I bite my lip and stare at the book like it's a cursed treasure chest.
"I shouldn't," I mumble. "That's rude."
Silence.
"...But what if he drew me?"
Immediately, my brain goes into overdrive.
Did he? No, probably not. But what if he did? He sketches everything. What if there's a page somewhere with a tiny, scribbly me on it, mouth open mid-yap?
The idea makes my cheeks warm.
I glance back at him. Still asleep. Still peaceful. Still unfairly pretty for someone who spends half his life coughing into tissues.
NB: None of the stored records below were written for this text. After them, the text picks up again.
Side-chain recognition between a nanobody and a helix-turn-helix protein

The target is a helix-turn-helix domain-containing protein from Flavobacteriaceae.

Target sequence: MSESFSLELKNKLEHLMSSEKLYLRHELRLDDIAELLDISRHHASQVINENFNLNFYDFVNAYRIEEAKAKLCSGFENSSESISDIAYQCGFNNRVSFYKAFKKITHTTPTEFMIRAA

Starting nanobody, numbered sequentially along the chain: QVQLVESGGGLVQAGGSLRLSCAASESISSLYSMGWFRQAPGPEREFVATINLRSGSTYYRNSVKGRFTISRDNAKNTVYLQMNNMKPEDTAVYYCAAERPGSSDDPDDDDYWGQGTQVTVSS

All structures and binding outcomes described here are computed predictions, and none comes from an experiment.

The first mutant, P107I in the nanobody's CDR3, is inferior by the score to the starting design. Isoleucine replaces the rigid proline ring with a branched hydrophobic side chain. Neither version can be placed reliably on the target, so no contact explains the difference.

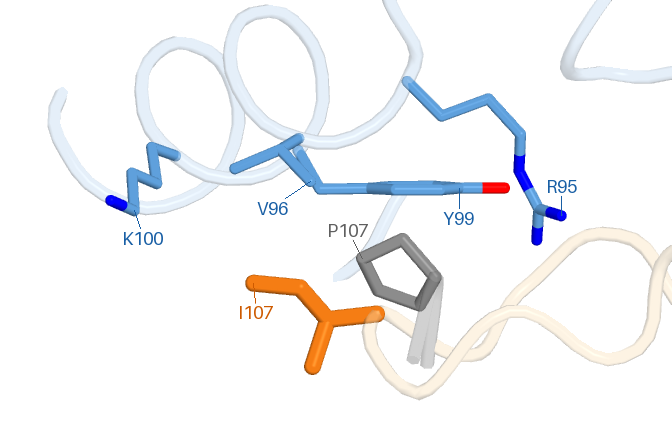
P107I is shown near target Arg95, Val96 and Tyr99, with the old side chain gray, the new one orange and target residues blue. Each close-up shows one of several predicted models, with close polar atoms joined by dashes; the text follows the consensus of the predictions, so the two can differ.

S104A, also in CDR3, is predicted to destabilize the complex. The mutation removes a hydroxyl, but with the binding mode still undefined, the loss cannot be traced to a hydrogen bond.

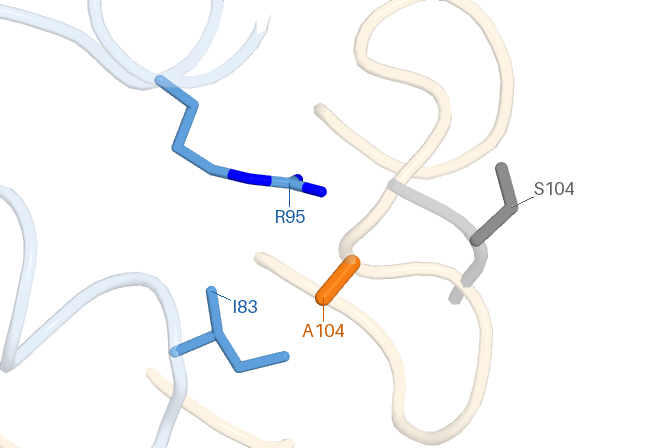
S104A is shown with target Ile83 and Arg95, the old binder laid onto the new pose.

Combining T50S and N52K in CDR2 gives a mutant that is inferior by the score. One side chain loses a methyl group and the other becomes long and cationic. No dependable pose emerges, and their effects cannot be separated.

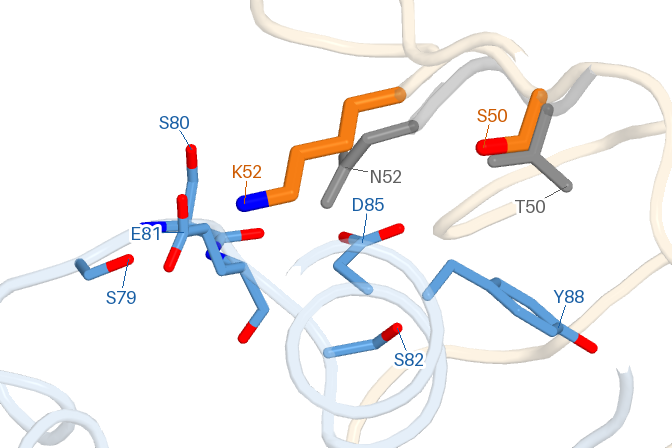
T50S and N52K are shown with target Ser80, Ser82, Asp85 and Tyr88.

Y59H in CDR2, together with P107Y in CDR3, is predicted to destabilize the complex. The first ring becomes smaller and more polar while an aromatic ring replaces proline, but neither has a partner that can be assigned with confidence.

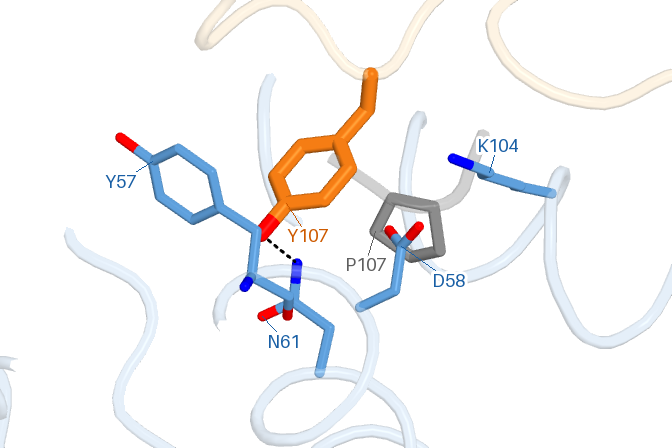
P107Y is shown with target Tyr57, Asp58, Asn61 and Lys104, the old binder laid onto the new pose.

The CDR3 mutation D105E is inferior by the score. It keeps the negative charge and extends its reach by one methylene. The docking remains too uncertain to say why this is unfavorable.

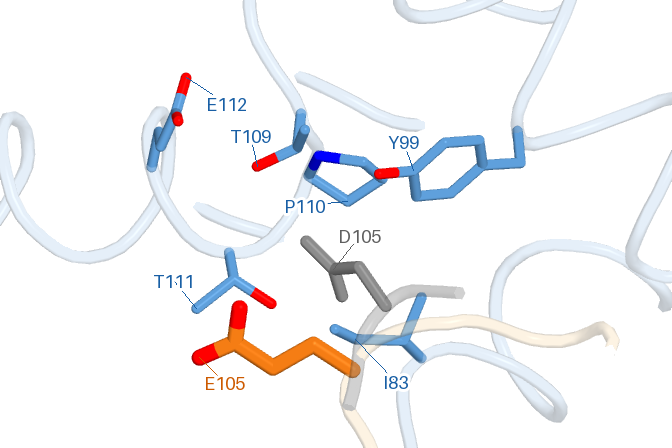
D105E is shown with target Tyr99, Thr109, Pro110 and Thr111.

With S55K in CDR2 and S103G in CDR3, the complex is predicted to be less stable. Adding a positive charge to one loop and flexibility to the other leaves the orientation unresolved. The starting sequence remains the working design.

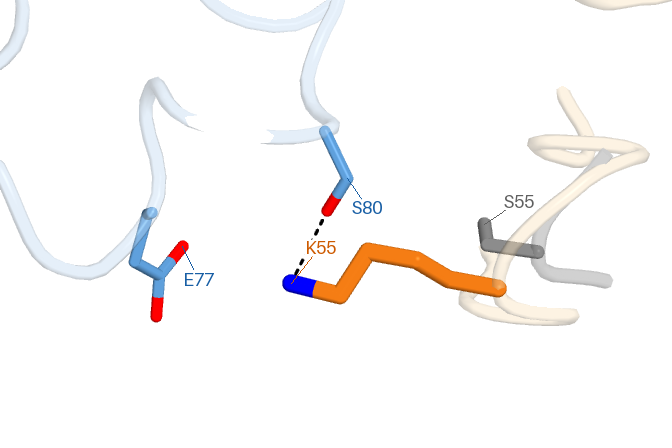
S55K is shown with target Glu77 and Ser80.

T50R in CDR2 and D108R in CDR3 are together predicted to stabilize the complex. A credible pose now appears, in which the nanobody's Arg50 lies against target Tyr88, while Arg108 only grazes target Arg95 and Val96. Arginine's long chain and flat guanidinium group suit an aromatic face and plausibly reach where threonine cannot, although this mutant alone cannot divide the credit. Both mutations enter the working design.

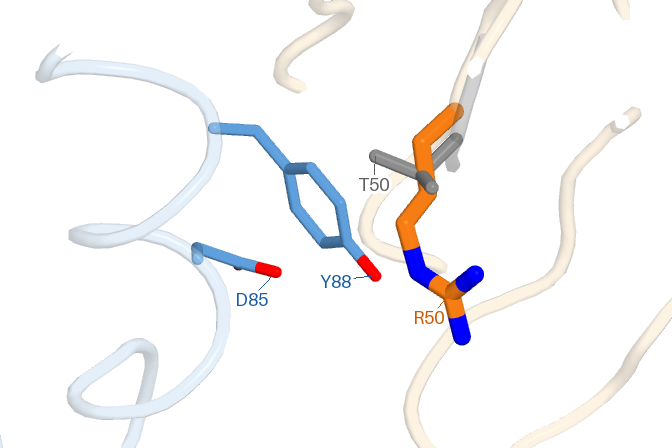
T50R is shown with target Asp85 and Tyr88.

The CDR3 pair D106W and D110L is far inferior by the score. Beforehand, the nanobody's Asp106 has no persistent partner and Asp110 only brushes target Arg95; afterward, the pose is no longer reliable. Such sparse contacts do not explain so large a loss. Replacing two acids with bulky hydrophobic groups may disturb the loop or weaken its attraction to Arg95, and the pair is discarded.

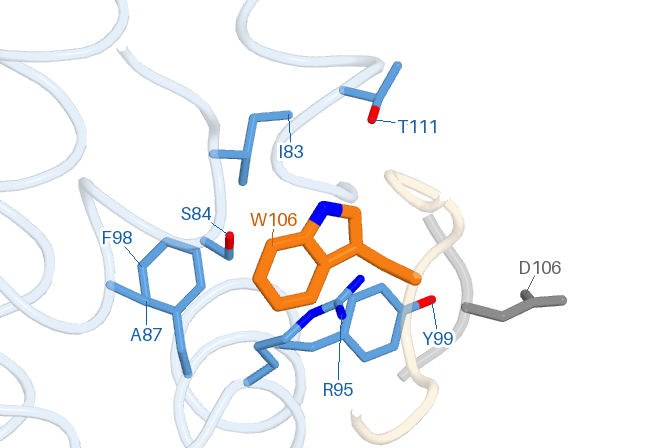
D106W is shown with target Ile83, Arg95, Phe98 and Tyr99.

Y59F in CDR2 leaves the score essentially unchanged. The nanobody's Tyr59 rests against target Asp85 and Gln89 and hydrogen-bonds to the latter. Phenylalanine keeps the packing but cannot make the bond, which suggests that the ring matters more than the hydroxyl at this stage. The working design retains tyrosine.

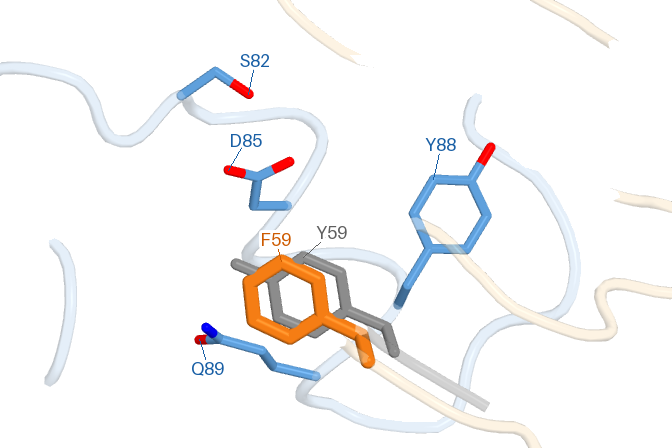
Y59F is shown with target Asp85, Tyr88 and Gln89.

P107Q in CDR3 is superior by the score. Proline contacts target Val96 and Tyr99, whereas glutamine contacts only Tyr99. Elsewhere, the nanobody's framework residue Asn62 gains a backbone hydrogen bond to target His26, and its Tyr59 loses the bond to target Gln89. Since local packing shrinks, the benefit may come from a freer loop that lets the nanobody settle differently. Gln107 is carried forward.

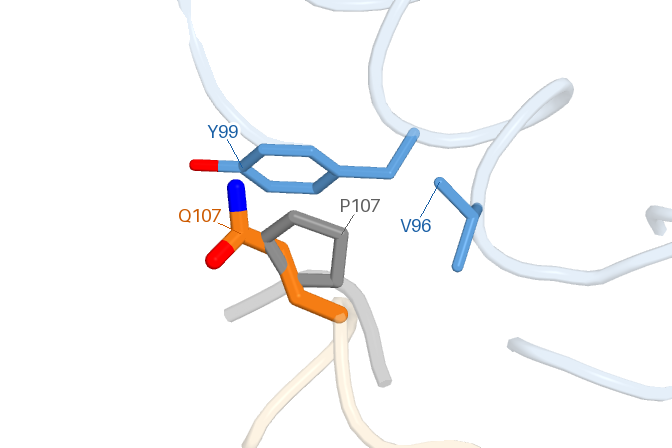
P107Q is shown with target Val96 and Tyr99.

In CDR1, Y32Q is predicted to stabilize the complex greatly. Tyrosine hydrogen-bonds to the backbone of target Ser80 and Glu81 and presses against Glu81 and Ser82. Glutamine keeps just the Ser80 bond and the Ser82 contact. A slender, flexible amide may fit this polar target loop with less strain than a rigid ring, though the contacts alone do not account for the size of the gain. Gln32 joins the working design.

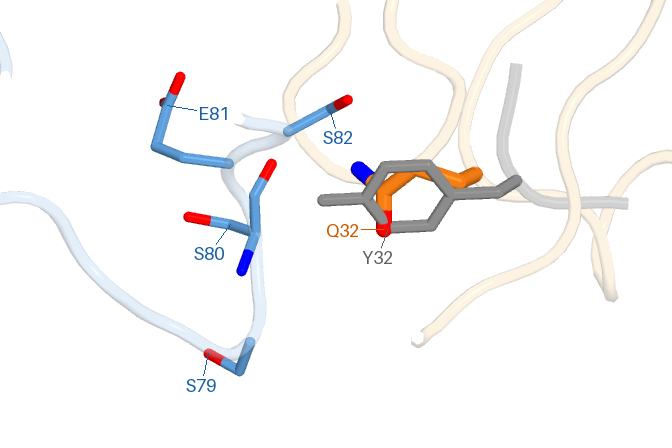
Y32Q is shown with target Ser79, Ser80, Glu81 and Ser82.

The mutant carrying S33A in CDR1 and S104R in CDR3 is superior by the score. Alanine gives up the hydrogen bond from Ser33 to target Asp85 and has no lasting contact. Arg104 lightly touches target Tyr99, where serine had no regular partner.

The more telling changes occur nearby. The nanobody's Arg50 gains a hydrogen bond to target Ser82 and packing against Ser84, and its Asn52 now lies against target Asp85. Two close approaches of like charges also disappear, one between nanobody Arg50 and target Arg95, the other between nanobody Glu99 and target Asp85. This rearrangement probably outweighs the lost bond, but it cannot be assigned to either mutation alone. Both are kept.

"Just one look," I whisper. "Quick. Harmless. Curiosity won't kill the cat. Probably."
I reach out slowly, carefully — my fingertips hovering an inch above the sketchbook.
My heart monitor beeps faster.
Traitor.
I freeze. "Shh!" I whisper at it. "Don't rat me out!"
Calian stirs — just a little — and I yank my hand back like I touched fire. My chest is pounding now, a mix of guilt and adrenaline.
Okay. Maybe this is a sign. Don't do it. Don't snoop.
But then again... he is asleep. And what if he drew something really beautiful? What if he drew something sad, and I could finally understand what goes on in that quiet head of his?
My fingers twitch again.
No. No, Eliora. Bad. Stop it.
I cross my arms, glaring at the book like it personally insulted me. "You're evil," I whisper. "Pure evil."
For a few long seconds, I just stand there — debating, pacing quietly beside his bed, my heart doing that fluttery race it always does when I'm up to something.
He shifts again, murmuring something under his breath. I freeze mid-step.
He exhales slowly, eyes still closed.
I let out the breath I didn't know I was holding and whisper, "Fine, fine. I won't touch it."
I glance down one last time. The edge of a drawing peeks out — a curved line, faint shading, maybe the start of a face.
My curiosity screams. My conscience screams louder.
I sigh, frustrated, and whisper to the sketchbook, "You win this round."